The Company believes the claim is contingent, unliquidated and disputed.
On
October 26, 2018, a lender commenced an action in the Supreme Court of the State of New York in New York County alleging damages
from unpaid principal and interest, attorney’s fees, costs, and expenses arising from a promissory note dated February 26,
2015 in the amount of $50,000.00. The case is presently in the discovery phase of the litigation. The Company believes the claim
is contingent, unliquidated and disputed.
NOTE
M – SUBSEQUENT EVENTS
Subsequent
to April 30, 2020 the Company:
Granted to each of its two independent
Directors five year options to purchase 48,214,285 shares of the Company’s common stock at $0.00308 per share. The options
are fully vested. These options represent compensation for nine years of service
on the board.
Entered into five year employment agreements
with its CEO, Anthony L Havens and Vice President of Operations, Sandra L Ahman. As part of their employment agreements, Mr. Havens
received five year options to purchase 37,625,574 shares of the Company’s common stock at $0.00308 per share. The options
vest in three equal tranches over three years. Ms. Ahman received five year options to purchase 12,541,858 shares of the Company’s
common stock at $0.00308 per share. The options vest in three equal tranches over three years.

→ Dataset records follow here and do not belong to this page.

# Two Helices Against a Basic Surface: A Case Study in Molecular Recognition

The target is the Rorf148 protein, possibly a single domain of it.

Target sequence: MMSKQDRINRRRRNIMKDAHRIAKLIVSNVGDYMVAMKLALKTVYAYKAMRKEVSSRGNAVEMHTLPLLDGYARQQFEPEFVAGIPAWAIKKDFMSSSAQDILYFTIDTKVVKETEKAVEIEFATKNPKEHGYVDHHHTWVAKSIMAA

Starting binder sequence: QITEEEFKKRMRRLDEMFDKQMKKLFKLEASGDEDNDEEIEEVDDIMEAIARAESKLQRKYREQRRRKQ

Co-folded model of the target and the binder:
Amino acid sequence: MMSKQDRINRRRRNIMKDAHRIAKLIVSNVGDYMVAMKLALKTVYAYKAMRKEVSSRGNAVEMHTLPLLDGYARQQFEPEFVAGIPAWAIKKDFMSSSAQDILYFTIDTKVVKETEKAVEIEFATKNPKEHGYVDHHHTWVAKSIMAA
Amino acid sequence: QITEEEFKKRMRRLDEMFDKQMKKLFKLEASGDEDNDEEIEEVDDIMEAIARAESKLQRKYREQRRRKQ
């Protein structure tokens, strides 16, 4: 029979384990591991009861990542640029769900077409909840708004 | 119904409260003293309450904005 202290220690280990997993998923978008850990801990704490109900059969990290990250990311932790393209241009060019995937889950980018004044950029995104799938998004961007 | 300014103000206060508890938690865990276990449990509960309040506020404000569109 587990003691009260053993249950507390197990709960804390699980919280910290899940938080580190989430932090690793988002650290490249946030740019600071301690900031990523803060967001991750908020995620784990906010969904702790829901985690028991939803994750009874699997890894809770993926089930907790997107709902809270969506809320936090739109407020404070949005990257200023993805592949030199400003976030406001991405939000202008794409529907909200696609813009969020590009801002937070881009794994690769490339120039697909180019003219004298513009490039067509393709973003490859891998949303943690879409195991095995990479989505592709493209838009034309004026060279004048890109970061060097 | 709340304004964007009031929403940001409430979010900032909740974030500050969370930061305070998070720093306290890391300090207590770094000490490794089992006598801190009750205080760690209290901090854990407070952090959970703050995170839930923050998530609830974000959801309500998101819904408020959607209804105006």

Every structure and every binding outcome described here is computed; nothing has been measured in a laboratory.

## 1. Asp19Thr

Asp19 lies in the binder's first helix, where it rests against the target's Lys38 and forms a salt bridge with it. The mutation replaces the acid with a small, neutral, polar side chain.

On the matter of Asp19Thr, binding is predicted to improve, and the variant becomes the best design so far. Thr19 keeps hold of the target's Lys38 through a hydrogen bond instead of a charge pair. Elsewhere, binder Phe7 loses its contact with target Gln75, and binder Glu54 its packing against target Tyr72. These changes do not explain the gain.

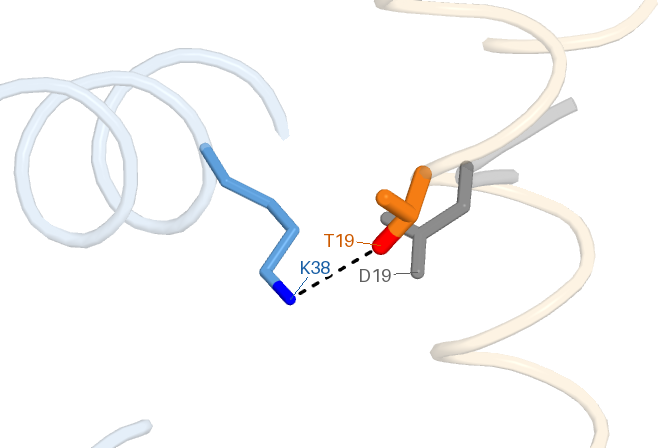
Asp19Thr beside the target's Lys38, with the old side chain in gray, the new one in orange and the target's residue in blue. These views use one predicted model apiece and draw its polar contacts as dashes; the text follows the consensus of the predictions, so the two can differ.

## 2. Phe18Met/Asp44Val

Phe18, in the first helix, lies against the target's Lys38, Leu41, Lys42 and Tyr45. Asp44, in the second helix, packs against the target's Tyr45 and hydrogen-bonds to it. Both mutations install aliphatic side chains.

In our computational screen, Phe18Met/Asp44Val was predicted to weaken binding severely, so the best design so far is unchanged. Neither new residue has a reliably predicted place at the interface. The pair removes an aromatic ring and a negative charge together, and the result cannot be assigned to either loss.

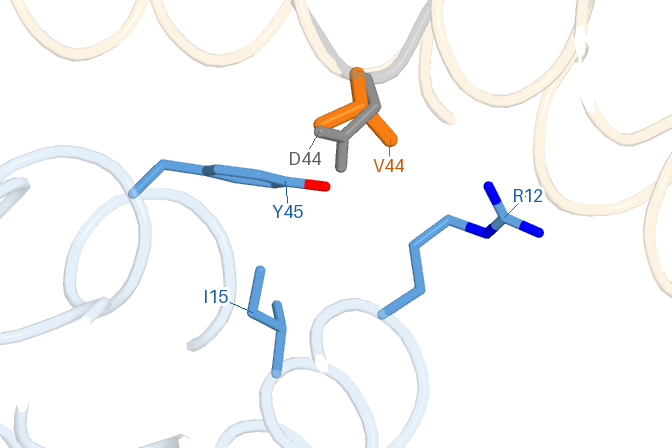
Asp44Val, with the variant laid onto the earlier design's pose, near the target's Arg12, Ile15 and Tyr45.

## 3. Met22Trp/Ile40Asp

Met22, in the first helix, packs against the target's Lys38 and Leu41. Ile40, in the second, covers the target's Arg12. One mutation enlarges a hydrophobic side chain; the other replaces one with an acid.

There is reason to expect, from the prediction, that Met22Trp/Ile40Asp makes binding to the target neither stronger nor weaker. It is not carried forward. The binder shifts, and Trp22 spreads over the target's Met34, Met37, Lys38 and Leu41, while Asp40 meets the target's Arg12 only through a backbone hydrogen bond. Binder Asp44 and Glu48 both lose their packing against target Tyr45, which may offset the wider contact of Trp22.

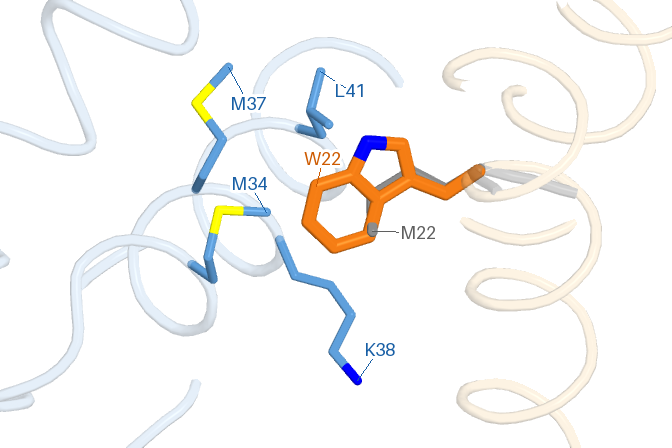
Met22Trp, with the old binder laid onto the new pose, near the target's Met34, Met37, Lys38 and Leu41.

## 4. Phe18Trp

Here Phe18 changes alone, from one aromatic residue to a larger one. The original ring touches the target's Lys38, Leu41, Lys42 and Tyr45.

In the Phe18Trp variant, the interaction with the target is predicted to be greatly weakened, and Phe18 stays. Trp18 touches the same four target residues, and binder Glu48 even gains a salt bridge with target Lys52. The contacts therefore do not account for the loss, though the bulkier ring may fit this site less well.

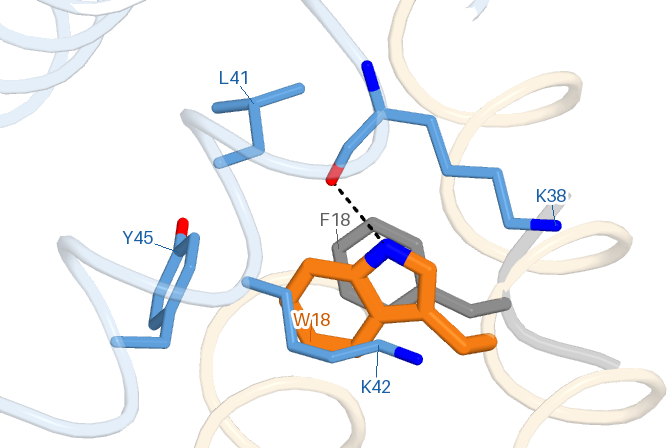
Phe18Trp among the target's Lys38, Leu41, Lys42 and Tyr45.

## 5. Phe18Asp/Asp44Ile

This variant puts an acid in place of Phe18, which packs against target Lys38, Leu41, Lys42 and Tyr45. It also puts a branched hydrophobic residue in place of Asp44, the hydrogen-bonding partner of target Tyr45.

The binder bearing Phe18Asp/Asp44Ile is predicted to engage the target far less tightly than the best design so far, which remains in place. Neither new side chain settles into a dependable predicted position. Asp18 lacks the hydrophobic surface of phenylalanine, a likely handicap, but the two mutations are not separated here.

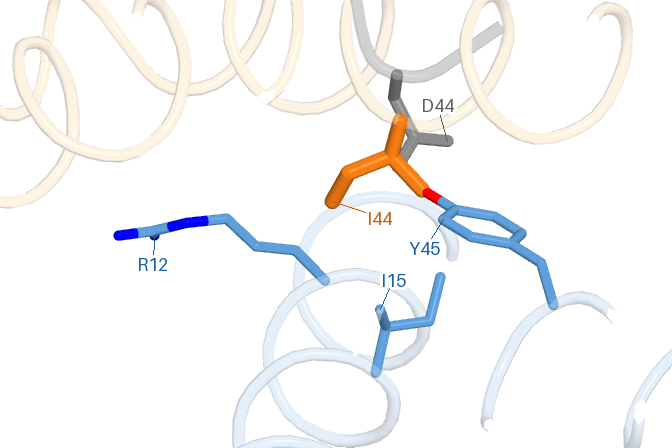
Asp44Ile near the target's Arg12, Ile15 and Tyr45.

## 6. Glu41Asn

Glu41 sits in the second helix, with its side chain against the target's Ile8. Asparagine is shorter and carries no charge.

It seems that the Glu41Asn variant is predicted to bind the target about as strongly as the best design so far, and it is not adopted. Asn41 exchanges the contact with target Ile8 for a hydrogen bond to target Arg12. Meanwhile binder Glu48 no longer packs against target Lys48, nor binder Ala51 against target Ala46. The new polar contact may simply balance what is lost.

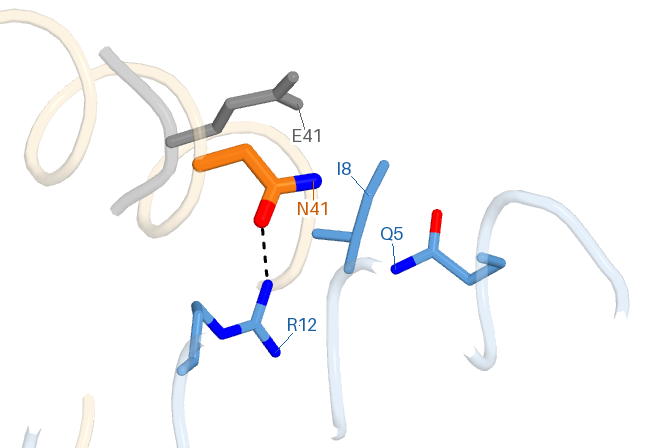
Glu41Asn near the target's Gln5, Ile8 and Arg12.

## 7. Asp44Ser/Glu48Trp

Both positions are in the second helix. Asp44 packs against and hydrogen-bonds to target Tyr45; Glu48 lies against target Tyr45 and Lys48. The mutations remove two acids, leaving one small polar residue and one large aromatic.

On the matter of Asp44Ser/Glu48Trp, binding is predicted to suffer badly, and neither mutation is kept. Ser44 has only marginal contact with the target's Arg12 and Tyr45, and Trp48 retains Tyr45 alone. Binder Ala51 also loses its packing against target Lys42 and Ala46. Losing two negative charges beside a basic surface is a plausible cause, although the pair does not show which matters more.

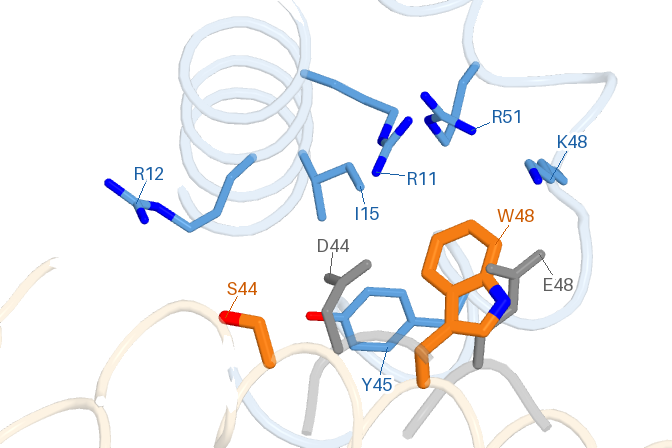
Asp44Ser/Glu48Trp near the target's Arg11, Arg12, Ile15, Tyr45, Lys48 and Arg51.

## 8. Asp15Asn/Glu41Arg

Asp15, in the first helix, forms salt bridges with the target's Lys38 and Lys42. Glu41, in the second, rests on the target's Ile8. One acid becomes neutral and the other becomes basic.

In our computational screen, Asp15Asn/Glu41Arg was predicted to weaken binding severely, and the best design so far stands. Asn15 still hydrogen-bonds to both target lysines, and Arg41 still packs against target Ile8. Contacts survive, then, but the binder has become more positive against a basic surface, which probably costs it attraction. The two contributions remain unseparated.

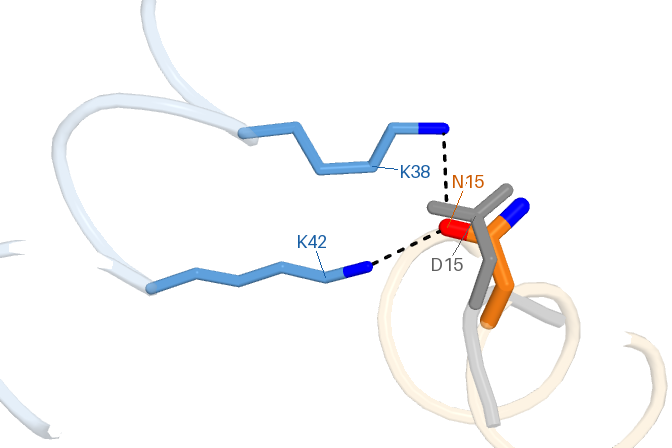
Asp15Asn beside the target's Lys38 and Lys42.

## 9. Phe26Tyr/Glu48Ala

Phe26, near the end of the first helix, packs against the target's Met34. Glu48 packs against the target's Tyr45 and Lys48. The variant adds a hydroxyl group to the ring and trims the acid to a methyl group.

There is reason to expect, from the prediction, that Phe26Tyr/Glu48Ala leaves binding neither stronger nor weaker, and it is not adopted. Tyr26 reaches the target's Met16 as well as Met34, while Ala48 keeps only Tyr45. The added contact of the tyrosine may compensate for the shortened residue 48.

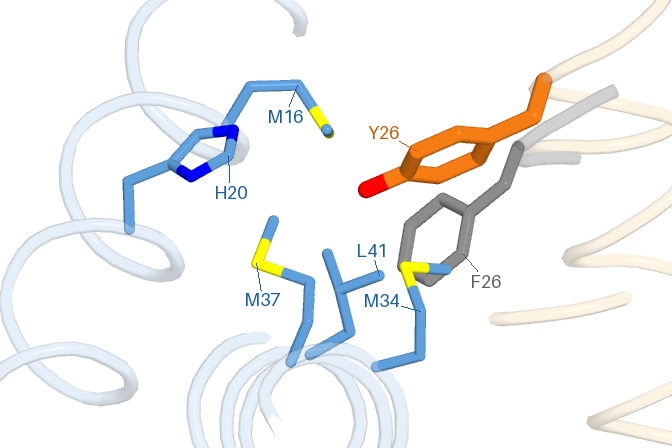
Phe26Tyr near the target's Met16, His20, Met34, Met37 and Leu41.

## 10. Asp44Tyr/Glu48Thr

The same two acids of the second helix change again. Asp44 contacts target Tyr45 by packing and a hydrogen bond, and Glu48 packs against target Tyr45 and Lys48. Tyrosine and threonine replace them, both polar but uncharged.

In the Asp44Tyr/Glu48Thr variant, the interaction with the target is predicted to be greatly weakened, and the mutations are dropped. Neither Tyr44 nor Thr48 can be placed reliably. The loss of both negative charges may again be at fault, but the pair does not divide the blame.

Granted Mr. Havens five year options to
purchase 88,615,323 shares of the Company’s common stock upon the conversion of $243,692.14 of deferred salary owed him.
The options are exercisable at $0.00275 per share and are fully vested.
Granted Ms. Ahman five year options to
purchase 77,727,272 shares of the Company’s common stock upon the conversion of $200,000 of deferred salary owed her. The
options are exercisable at $0.00275 per share and are fully vested.
Filed a Form 14C Information Statement
stating: “Sparta Commercial Services, Inc., a Nevada corporation (the “Company”) is providing this Information
Statement (this “Information Statement”), which is being mailed or furnished on or about July 9, 2020 to the holders
of the Company’s common stock, par value $.001 per share (the “Common Stock”) on such date, as notification
that in accordance with the provisions of Section 78-2055 of the Nevada Revised Statutes holders of a majority of the issued and
outstanding shares of Common Stock of the Company, by means of a written consent in lieu of a special meeting of the stockholders
(the “Written Consent”,) voted in favor of decreasing the number of issued and outstanding shares of Common Stock
by effecting a 1 for 100 reverse split of the Company’s common shares outstanding held by each holder of record of Common
Stock at the effective date which shall occur on the 21st calendar day after the Company files this Form 14(c)2
Information Statement with the Securities and Exchange Commission (the “Effective Date”).”
Sold to 7 accredited investors, 90 Units
of Series C convertible preferred for $90,000.
Sold to one accredited investor 12.4 Units
of Series D convertible preferred for $12,455 and issued to the same investor 38 Units of Series D convertible preferred in exchange
for 7.6 shares of the Company’s preferred stock valued at $38,000.